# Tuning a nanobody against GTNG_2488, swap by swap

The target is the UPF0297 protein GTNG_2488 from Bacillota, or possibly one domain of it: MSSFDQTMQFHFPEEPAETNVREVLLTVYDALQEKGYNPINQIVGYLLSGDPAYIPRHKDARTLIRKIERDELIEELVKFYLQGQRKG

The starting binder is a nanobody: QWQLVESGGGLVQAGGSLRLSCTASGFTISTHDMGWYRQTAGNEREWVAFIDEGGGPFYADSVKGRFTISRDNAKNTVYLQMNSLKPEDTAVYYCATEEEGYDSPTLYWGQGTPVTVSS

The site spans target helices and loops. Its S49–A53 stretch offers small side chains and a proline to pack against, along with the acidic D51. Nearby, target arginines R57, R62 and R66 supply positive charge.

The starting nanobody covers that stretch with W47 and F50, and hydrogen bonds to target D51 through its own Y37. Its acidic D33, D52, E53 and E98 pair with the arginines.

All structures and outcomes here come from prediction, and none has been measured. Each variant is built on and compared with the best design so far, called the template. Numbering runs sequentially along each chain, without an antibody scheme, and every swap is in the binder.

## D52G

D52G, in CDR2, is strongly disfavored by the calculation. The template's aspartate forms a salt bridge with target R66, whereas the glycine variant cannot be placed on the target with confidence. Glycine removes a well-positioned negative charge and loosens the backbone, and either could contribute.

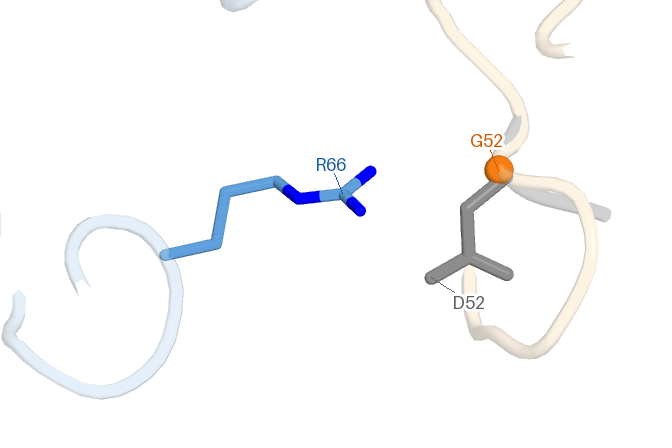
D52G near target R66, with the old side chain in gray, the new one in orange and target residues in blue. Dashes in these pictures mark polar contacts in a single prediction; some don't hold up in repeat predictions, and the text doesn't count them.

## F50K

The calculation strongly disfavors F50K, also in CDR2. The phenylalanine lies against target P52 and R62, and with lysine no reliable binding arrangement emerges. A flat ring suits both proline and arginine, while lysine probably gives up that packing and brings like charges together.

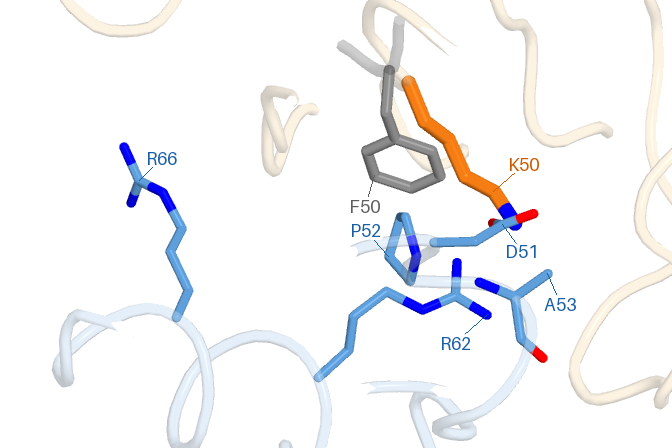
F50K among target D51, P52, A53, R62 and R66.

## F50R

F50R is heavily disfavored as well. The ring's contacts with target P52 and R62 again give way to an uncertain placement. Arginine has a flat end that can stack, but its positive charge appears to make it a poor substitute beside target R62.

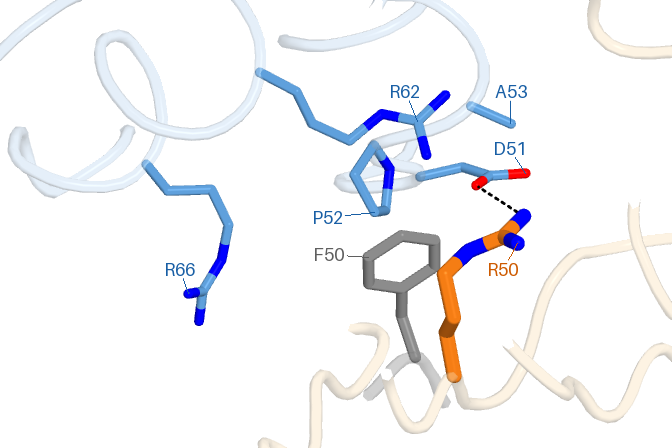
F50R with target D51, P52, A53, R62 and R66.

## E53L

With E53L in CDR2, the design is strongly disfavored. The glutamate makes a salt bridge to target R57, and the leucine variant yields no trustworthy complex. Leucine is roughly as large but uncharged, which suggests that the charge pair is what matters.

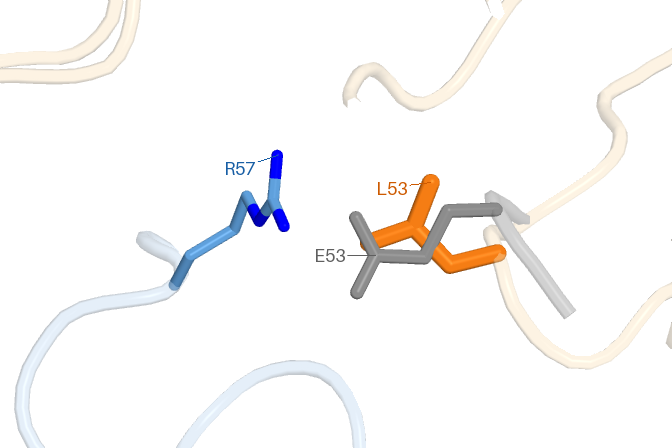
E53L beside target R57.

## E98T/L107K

### HOW TO COMPLETE THIS TASK
Repeat all of the entries above word for word and omit the pictures.

### ANSWER BOX
# Tuning a nanobody against GTNG_2488, swap by swap

The target is the UPF0297 protein GTNG_2488 from Bacillota, or possibly one domain of it: MSSFDQTMQFHFPEEPAETNVREVLLTVYDALQEKGYNPINQIVGYLLSGDPAYIPRHKDARTLIRKIERDELIEELVKFYLQGQRKG

The starting binder is a nanobody: QWQLVESGGGLVQAGGSLRLSCTASGFTISTHDMGWYRQTAGNEREWVAFIDEGGGPFYADSVKGRFTISRDNAKNTVYLQMNSLKPEDTAVYYCATEEEGYDSPTLYWGQGTPVTVSS

The site spans target helices and loops. Its S49–A53 stretch offers small side chains and a proline to pack against, along with the acidic D51. Nearby, target arginines R57, R62 and R66 supply positive charge.

The starting nanobody covers that stretch with W47 and F50, and hydrogen bonds to target D51 through its own Y37. Its acidic D33, D52, E53 and E98 pair with the arginines.

All structures and outcomes here come from prediction, and none has been measured. Each variant is built on and compared with the best design so far, called the template. Numbering runs sequentially along each chain, without an antibody scheme, and every swap is in the binder.

## D52G

D52G, in CDR2, is strongly disfavored by the calculation. The template's aspartate forms a salt bridge with target R66, whereas the glycine variant cannot be placed on the target with confidence. Glycine removes a well-positioned negative charge and loosens the backbone, and either could contribute.

D52G near target R66, with the old side chain in gray, the new one in orange and target residues in blue. Dashes in these pictures mark polar contacts in a single prediction; some don't hold up in repeat predictions, and the text doesn't count them.

## F50K

The calculation strongly disfavors F50K, also in CDR2. The phenylalanine lies against target P52 and R62, and with lysine no reliable binding arrangement emerges. A flat ring suits both proline and arginine, while lysine probably gives up that packing and brings like charges together.

F50K among target D51, P52, A53, R62 and R66.

## F50R

F50R is heavily disfavored as well. The ring's contacts with target P52 and R62 again give way to an uncertain placement. Arginine has a flat end that can stack, but its positive charge appears to make it a poor substitute beside target R62.

F50R with target D51, P52, A53, R62 and R66.

## E53L

With E53L in CDR2, the design is strongly disfavored. The glutamate makes a salt bridge to target R57, and the leucine variant yields no trustworthy complex. Leucine is roughly as large but uncharged, which suggests that the charge pair is what matters.

E53L beside target R57.

## E98T/L107K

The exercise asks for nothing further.